7 Exclusion réciproque de la cure et de la structure. Le transfert-contre-transfert

Dans l'introduction du récit du cas de Dora, Freud annonce, parmi d'autres manques – qui sont à entendre dans le transfert-contre-transfert –, celui-ci. « C'est une autre espèce d'incomplétude que j'ai moi-même introduite intentionnellement. Je n'ai nommément pas présenté en général le travail d'interprétation qui était à accomplir sur les idées qui venaient à la malade et sur ses communications, mais seulement les résultats de ce travail. La technique du travail analytique n'a donc été dévoilée, à part les rêves, qu'en peu de lieux. Dans cette histoire de malade, je tenais à mettre en évidence la surdétermination du symptôme et la construction intime (den intimen Aufbau,) de la maladie névrotique; cela n'aurait produit qu'une confusion irrésoluble, si j'avais tenté en même temps d'accomplir l'autre tâche »[13].

Devient-il audible qu'en psychanalyse, selon Freud, il n'y a pas de clinique, parce que le temps est vécu et conçu dans son irréversibilité ? Que, par contre, il y existe une pratique, avec une technique, et une théorie ? Qu'on n'y travaille pas, selon Freud, dans aucune opposition binaire – fascination de l'Un –, mais dans des régimes au moins ternaires ? Procédé. Méthode de traitement. Discipline scientifique. Rappelons la définition de la psychanalyse que Freud propose en 1922, dans “Psychoanalyse” und “Libidotheorie”, et qui rappelle les trois fonctions caractérisant la Policlinique psychanalytique berlinoise. « Psychanalyse est le nom 1) d'un procédé (Verfahren) pour l'investigation de processus de l'âme qui sinon sont à peine accessibles 2) d'une méthode de traitement (Behandlungsmethode) des troubles névrotiques, qui se fonde sur cette investigation 3) d'une série d'apercevances (Einsichten[14]) psychologiques, acquises sur une telle voie, qui peu à peu croissent ensemble (zusammenwachsen) en une nouvelle discipline scientifique (zu einer neuen wissenschaftlichen Disziplin) »[15].

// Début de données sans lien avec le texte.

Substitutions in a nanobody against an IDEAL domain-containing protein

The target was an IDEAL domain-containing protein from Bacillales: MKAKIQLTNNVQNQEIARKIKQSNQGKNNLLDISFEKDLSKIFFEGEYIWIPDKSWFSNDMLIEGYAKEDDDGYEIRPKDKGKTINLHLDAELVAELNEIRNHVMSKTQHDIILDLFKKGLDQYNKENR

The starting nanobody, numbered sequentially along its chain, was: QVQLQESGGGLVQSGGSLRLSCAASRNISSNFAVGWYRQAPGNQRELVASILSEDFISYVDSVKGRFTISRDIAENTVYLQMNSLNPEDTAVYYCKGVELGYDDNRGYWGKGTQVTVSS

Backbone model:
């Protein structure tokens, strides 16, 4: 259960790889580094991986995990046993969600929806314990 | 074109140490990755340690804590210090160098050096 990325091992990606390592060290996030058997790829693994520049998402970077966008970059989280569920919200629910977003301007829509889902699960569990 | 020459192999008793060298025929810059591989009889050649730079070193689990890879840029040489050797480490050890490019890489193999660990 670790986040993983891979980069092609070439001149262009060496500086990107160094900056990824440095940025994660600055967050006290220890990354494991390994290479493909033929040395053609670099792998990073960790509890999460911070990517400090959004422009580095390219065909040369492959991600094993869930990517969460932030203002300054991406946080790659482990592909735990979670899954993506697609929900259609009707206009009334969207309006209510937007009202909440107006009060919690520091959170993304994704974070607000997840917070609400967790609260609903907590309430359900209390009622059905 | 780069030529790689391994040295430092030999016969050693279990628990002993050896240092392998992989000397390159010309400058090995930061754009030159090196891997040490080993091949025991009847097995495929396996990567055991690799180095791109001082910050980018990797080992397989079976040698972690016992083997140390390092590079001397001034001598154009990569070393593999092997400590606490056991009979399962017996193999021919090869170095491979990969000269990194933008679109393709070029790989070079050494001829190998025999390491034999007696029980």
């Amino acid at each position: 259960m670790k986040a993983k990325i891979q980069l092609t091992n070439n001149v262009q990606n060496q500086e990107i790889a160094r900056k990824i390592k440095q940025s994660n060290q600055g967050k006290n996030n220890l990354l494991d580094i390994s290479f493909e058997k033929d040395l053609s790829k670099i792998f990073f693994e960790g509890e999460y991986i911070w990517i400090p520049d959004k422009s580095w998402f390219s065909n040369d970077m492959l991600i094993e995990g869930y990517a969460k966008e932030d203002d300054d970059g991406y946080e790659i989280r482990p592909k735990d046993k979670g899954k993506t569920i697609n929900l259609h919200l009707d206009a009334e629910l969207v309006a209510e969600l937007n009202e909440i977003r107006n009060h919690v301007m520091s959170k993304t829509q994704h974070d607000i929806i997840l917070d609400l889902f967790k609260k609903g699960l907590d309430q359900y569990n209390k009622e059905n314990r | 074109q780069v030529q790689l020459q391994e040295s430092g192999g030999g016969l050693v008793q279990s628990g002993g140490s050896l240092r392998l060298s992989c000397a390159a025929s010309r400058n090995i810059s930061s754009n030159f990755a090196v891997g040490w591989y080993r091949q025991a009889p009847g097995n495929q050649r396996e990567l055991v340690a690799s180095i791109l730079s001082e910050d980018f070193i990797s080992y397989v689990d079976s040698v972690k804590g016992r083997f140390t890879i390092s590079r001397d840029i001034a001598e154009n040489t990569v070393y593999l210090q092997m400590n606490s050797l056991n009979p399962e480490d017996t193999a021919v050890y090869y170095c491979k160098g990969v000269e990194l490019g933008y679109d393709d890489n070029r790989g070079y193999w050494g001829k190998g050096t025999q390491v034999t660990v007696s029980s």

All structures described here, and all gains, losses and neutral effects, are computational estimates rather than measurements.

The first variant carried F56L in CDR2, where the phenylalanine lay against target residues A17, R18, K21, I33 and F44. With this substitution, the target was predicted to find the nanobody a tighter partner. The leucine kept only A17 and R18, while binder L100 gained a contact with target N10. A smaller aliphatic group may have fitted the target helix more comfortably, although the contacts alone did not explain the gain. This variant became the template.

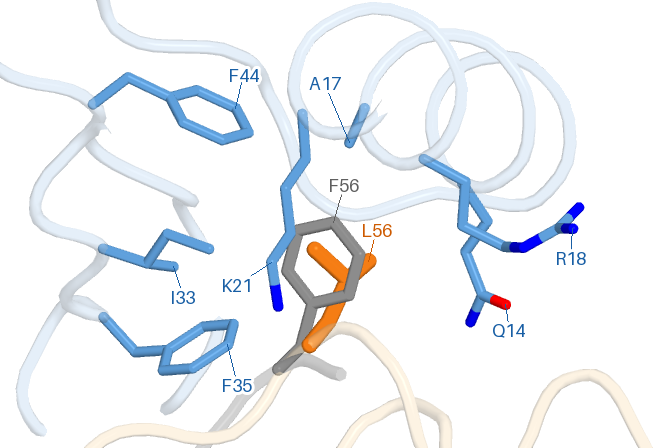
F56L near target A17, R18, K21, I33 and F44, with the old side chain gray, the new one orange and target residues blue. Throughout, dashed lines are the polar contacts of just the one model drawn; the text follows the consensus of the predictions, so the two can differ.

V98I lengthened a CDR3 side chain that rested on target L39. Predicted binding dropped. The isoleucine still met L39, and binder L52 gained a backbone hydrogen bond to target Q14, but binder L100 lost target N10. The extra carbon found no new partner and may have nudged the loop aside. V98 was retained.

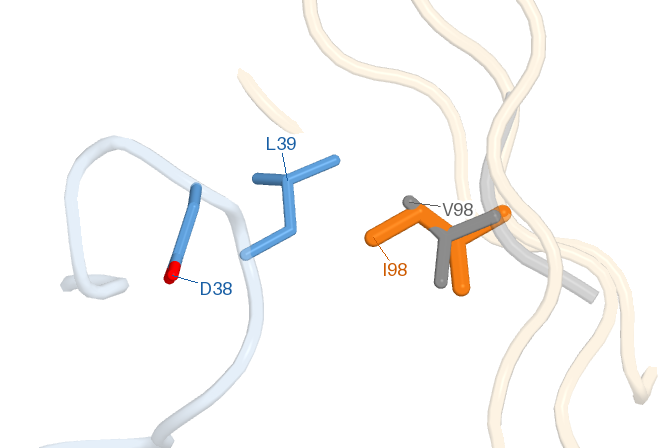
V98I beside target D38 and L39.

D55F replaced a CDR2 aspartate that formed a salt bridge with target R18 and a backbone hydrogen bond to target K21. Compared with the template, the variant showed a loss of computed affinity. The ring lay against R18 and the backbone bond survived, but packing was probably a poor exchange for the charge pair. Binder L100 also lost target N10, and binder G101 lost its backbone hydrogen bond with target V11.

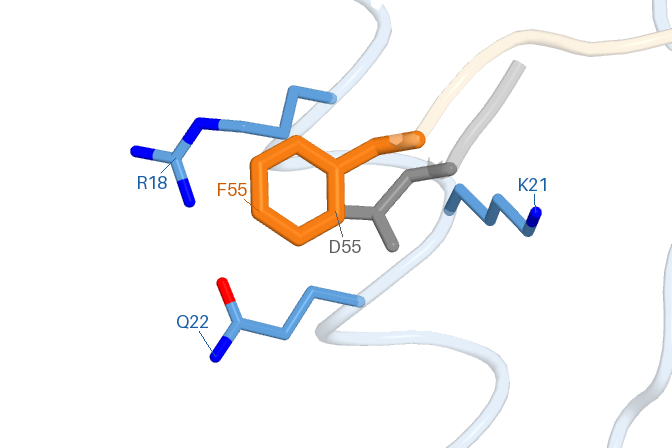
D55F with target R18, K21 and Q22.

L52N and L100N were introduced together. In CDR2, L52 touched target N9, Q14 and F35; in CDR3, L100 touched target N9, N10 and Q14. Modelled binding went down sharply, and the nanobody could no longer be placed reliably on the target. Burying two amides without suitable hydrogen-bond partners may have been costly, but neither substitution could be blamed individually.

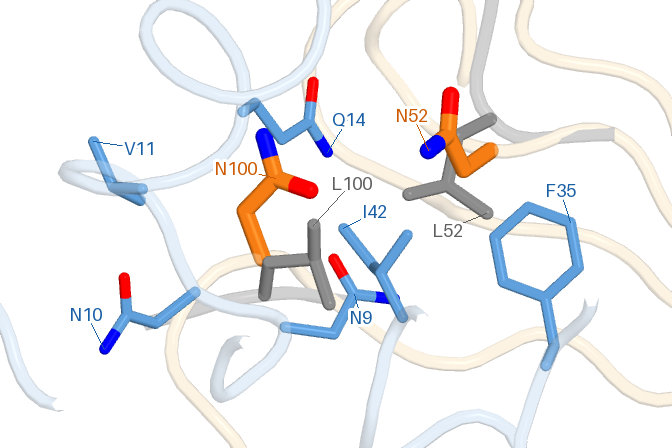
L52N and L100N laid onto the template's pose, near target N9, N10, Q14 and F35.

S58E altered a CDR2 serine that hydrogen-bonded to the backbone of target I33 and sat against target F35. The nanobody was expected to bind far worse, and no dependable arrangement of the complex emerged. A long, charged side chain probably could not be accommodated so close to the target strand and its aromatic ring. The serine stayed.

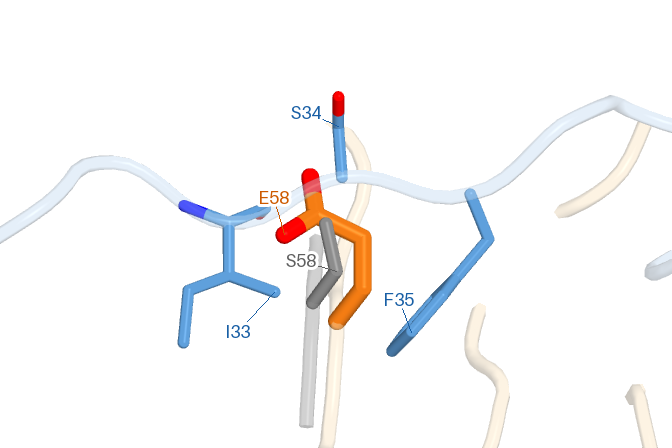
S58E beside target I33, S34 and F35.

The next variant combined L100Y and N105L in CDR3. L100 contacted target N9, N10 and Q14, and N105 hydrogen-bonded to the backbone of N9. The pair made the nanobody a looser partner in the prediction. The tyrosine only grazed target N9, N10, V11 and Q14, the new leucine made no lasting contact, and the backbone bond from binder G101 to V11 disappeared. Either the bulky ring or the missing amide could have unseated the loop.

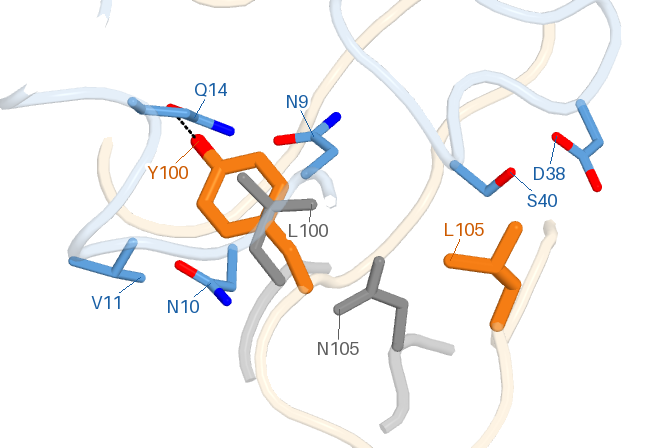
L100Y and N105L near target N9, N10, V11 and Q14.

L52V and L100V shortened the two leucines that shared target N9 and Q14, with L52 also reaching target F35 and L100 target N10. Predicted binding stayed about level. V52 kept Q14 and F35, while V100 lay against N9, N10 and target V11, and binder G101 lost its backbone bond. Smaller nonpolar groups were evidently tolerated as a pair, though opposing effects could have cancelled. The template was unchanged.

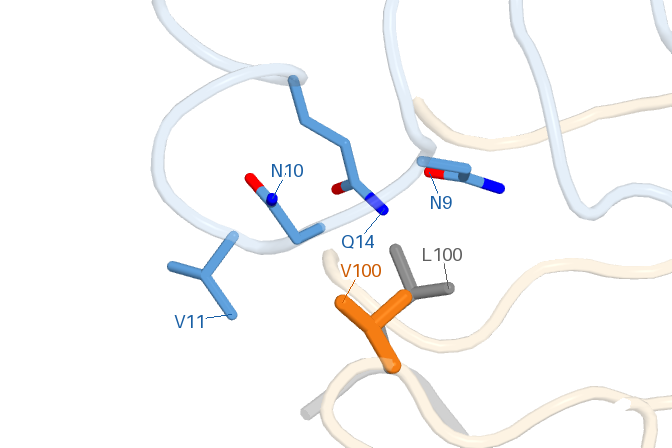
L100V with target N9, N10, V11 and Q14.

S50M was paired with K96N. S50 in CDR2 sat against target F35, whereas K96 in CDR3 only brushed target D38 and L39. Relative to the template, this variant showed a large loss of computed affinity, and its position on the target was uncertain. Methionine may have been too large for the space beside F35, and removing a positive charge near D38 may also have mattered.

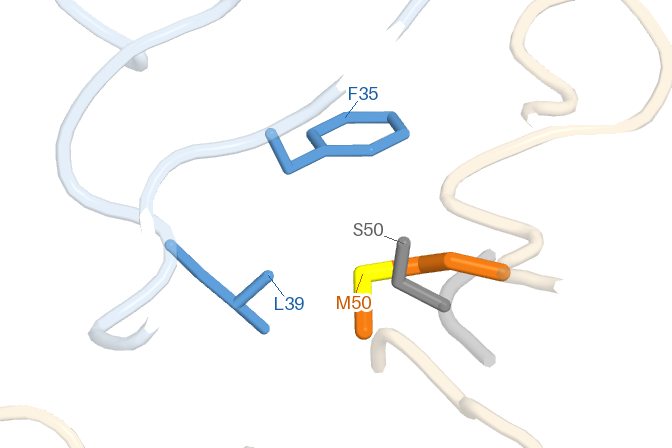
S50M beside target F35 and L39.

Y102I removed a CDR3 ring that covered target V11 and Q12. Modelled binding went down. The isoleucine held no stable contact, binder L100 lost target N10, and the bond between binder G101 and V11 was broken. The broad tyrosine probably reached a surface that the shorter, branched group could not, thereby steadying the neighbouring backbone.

Revenons aux manques de la cure de Dora et du récit. Freud les explicite au début et à la fin de la Postface, puisqu'ainsi s'intitulent les réflexions théoriques terminales. « La technique qui, en aucune manière, ne va de soi (keineswegs selbstverständlich), au moyen de laquelle on peut extraire du matériau brut des idées qui viennent au malade la teneur nette en pensées inconscientes précieuses, a été ici complètement omise par moi, à quoi demeure lié l'inconvénient que le lecteur ne peut confirmer la correction de ma manière d'aller de l'avant lors de ce procès de présentation (womit der Nachteil verbunden bleibt, dass der Leser die Korrektheit meines Vorgehens bei diesem Darstellungsprozess nicht bestätigen kann). Mais j'ai trouvé tout à fait impraticable (undurchführbar) de traiter ensemble (in einem) la technique d'une analyse et la structure interne (innere Struktur) d'un cas d'hystérie. C'eût été pour moi une performance presque impossible, et pour le lecteur une lecture assurément immangeable (ungeniessbar). La technique réclame absolument une présentation séparée »[16].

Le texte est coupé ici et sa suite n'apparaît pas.